Member of the Oklahoma Senate from the 26th district
- In office 2006–2014
- Preceded by: Gilmer Capps
- Succeeded by: Darcy Jech

Personal details
- Party: Democratic
- Spouse: DeAun
- Education: Texas Christian University (BA, BS) University of Oklahoma (JD)
- Occupation: attorney

= Tom Ivester =

American politician (born 1969)

Tom Ivester (born 1969) is an American politician who served in the Oklahoma Senate representing the 26th district from 2006 to 2014.

==Education and family==
Ivester obtained his BA/BS from Texas Christian University and his JD from the University of Oklahoma. He is married to his wife DeAun and they have 3 children.
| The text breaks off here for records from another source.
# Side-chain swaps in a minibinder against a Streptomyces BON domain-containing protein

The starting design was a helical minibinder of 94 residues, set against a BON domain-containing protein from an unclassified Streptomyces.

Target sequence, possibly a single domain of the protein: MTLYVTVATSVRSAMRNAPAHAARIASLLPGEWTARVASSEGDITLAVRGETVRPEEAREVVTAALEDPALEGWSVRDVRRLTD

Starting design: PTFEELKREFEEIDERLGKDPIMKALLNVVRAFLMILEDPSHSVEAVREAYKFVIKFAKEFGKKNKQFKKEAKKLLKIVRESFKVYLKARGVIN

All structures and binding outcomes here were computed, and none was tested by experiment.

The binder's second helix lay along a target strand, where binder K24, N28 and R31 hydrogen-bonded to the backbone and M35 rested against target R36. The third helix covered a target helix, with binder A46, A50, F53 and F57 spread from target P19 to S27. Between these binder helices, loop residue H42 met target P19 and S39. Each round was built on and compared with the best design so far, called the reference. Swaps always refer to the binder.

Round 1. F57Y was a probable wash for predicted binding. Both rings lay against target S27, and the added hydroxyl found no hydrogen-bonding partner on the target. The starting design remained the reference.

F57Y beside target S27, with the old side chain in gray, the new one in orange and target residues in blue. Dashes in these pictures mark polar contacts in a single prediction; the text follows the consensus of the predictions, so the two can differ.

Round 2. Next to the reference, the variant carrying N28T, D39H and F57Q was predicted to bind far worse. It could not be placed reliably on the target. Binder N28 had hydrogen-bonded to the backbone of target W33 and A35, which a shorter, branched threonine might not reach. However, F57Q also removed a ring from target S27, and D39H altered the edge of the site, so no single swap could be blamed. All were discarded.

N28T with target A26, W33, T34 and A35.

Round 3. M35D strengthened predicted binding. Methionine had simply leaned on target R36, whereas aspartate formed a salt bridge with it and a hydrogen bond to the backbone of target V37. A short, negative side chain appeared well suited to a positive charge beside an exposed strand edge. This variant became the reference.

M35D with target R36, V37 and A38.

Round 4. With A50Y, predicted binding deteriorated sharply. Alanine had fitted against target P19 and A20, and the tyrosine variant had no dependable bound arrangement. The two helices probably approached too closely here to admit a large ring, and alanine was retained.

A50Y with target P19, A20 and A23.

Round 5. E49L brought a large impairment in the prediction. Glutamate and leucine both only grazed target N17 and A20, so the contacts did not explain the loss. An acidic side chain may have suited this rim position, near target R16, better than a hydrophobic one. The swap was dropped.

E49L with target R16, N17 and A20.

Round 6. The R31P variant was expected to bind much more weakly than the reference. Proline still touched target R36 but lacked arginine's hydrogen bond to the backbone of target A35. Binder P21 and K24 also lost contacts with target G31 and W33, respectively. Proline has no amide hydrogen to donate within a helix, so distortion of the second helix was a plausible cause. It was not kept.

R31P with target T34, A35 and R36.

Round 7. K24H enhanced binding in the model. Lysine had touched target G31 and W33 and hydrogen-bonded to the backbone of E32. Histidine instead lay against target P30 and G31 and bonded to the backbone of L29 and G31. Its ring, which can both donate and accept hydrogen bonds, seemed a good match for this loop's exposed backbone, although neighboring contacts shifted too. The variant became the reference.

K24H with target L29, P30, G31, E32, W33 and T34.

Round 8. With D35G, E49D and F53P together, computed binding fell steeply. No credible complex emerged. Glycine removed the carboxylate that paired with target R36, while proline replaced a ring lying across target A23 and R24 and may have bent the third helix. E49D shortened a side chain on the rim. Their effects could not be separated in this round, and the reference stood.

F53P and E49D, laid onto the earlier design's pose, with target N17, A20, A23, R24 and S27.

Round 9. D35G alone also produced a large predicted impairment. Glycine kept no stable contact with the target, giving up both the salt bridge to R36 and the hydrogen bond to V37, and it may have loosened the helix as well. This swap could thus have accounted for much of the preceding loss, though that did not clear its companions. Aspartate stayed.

==Professional experience==
Tom Ivester is an attorney, and colonel for the United States Army Reserves, as well as Third Special Forces Group in the United States Army. In 2018 he graduated the Carlisle army war college located in Carlisle Pennsylvania.

==Organizations==
Ivestor is a member of the American Legion and Kiwanis Club. According to the Tulsa World, Ivester is connected to the Oklahoma Growth Alliance PAC, a political action committee which supported Democratic Party's candidates in Oklahoma in 2020, 2022, and spent $100,000 opposing David Rader's reelection campaign in 2024.